Leading California prescriber Lonny Shavelson says, “It’s almost never about pain, it’s about dignity and control.” Palliative care expert Ira Byock said that almost all pain is controllable, and that marketing bills as all about pain “is a bait and switch.” In the eyes of the state, everyone must be seen as having equal dignity. We champion fully funded home and community-based services, for a caring society rooted in mutual aid and interdependence.
Insurer Control
Real “choice” belongs to insurers, who can deny prescribed treatments at will, even if lifesaving. In Oregon, you can qualify as “terminal” if you can’t afford your treatment, or if treatment stops for any reason. Legalization makes assisted suicide a “medical treatment,” a so-called “benefit” to be extended to ever more people, and that will always be the most profitable and “cost-effective.”
Persuasion -> Abuse
It is estimated that 1 in 10 Massachusetts older adults are abused every yEveryone is vulnerable to suggestion and persuasion. Nothing prevents self-interested family members and medical professionals from pushing for assisted suicide. Meanwhile, it is estimated that 1 in 10 Massachusetts older adults are abused every year, and COVID-19 has only made it worse. Nothing in the law can stop an heir or abusive caregiver from steering someone towards assisted suicide, witnessing the request, picking up the lethal dose, and even administering the drug — no witnesses are required at the death, so who would know? The Oregon law has invited every sort of abuse
Misdiagnosis
Studies show that 12%-15% of people entering hospice with a terminal diagnosis outlive their prognosis. In 23 years in Oregon, 1900 people have been prescribed lethal drugs, but the survival rate past six months is only 4%. This suggests that a substantial number died by suicide when they were not dying.

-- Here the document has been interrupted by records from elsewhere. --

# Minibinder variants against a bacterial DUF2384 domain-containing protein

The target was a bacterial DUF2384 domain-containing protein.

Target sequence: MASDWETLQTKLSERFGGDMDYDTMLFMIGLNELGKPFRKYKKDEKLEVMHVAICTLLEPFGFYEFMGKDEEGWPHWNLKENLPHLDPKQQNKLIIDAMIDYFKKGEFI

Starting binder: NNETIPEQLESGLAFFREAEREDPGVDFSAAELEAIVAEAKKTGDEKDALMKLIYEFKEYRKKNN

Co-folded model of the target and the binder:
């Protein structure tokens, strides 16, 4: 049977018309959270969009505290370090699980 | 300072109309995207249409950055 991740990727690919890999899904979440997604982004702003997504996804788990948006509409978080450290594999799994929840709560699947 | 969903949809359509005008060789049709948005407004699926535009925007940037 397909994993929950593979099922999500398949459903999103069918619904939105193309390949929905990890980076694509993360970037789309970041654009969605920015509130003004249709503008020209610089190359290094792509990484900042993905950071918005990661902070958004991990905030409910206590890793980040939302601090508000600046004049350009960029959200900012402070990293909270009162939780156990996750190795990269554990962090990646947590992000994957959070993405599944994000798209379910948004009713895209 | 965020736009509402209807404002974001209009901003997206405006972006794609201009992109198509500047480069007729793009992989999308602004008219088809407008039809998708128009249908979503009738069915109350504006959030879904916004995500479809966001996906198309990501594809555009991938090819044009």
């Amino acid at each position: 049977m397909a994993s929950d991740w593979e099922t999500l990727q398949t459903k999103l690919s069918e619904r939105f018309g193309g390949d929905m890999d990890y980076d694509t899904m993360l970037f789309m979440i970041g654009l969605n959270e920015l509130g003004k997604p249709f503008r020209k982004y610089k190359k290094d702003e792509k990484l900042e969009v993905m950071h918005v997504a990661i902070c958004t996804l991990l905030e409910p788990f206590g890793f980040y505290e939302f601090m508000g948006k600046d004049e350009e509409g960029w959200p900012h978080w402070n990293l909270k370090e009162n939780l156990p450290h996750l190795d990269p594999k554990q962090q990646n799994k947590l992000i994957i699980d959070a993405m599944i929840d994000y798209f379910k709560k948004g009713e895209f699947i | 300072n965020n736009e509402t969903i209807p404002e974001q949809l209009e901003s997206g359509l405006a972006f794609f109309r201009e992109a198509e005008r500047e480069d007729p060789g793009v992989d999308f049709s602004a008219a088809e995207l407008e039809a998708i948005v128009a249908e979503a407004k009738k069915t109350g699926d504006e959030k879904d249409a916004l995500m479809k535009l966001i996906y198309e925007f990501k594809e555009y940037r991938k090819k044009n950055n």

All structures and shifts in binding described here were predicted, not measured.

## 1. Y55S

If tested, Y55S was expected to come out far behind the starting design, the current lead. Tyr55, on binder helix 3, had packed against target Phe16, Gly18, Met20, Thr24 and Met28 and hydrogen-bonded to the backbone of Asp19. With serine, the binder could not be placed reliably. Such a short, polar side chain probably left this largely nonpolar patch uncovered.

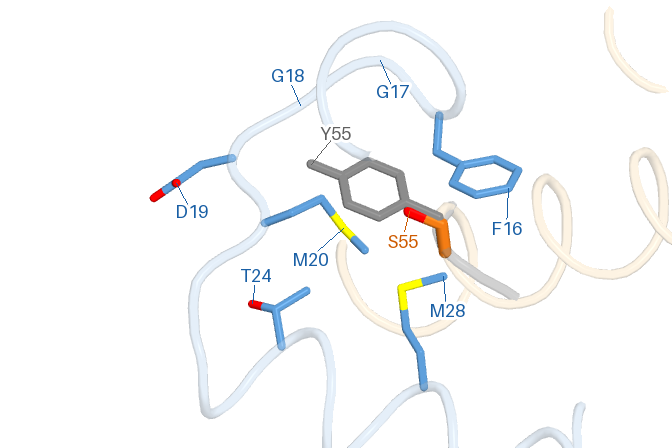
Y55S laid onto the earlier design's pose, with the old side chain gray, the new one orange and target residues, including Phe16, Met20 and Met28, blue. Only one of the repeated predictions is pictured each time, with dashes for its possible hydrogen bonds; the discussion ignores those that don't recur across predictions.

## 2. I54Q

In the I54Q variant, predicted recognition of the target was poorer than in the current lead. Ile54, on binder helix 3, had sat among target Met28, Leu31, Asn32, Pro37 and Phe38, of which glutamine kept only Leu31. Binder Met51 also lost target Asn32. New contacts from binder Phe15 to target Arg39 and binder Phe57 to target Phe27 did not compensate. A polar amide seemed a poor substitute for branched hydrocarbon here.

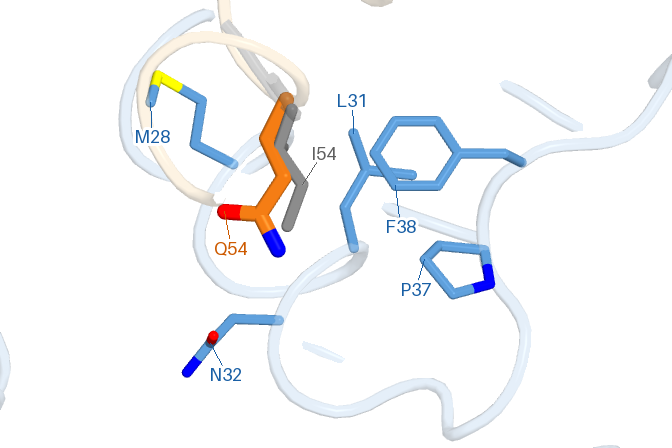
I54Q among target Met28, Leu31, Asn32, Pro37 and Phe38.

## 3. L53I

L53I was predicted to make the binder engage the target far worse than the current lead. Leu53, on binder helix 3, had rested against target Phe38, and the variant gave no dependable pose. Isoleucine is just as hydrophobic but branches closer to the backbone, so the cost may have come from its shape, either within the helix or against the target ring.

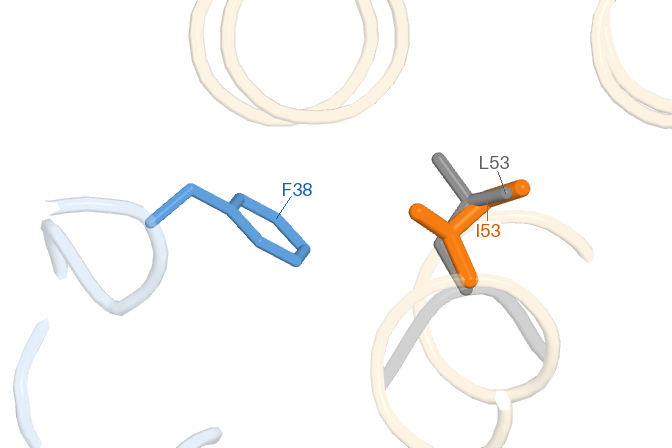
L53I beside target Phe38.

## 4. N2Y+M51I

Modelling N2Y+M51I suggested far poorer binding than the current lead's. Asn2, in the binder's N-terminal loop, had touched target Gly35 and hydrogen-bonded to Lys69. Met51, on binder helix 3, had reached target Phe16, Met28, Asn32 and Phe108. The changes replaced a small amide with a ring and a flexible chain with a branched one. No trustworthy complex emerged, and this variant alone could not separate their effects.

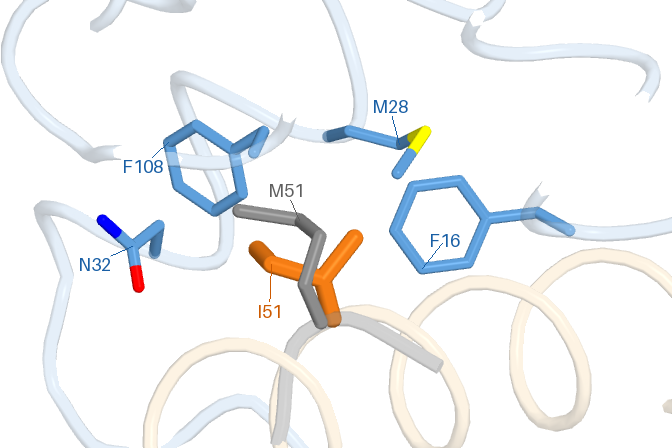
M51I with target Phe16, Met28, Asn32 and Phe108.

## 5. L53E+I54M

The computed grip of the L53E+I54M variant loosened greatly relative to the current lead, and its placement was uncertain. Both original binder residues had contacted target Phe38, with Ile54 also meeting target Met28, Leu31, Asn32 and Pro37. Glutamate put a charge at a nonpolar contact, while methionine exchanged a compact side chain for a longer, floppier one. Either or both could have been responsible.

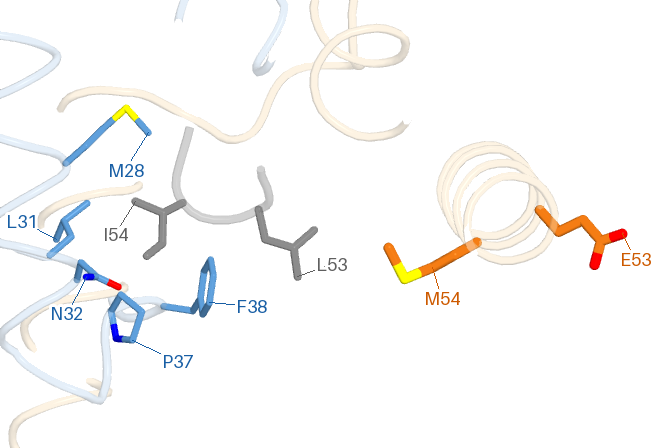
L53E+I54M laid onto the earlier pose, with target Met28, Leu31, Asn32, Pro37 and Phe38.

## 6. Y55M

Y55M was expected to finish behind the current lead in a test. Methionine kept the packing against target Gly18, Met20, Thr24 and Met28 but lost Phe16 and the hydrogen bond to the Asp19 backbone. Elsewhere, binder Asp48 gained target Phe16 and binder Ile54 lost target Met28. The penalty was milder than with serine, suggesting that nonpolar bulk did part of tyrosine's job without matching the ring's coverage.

Oregonian Jeanette Hall wrote the Boston Globe in 2011 that after a terminal diagnosis she sought assisted suicide, but her doctor persuaded her to try more treatment. “If my doctor had believed in assisted suicide, I would be dead,” she wrote. She has now lived more than 20 years post diagnosis. Any other elective “treatment” with such deadly results would never be tolerated!
Medical Prejudice
The doctors who decide who is eligible for assisted suicide are the same doctors who have been promoting Crisis Standards of Care that in an emergency would deny ventilators or beds for older, ill and disabled people. Ableism crossed with racism to end the life of Black quadriplegic Texan Michael Hickson, against the wishes of his wife and 5 children. The doctor’s “quality-of-life” justification for denying Michael treatment for COVID-19 was contradicted by a family video showing the joyful connection he had with his family. Disability advocacy organizations have filed complaints with the federal Office of Civil Rights. Decision-making was arbitrarily taken from Michael’s wife, while in other cases Do Not Resuscitate orders have been placed in patient files against their wishes.
Racial Disparities
Medical prejudice and neglect results in racial disparities in diagnosis and treatment of diabetes, cancer, and heart trouble. COVID-19 has killed Black, Indigenous, and People of Color (BIPOC) at a much higher rate than Whites. Assisted suicide legalization makes it more likely that Black patients will be “written off” as better off dead, like Black Texan quadriplegic Michael Hickson.
Depression
Assisted suicide laws lead to the denial of suicide prevention services to seriously ill and disabled people, a violation of the Americans with Disabilities Act’s guarantee of equal program access. Assisted suicide laws redefine depression and feeling like a burden as “rational,” rather than as evidence of impairment or need for intervention. Suicide contagion is real and assisted suicide laws send the wrong message that suicide is an answer to personal problems.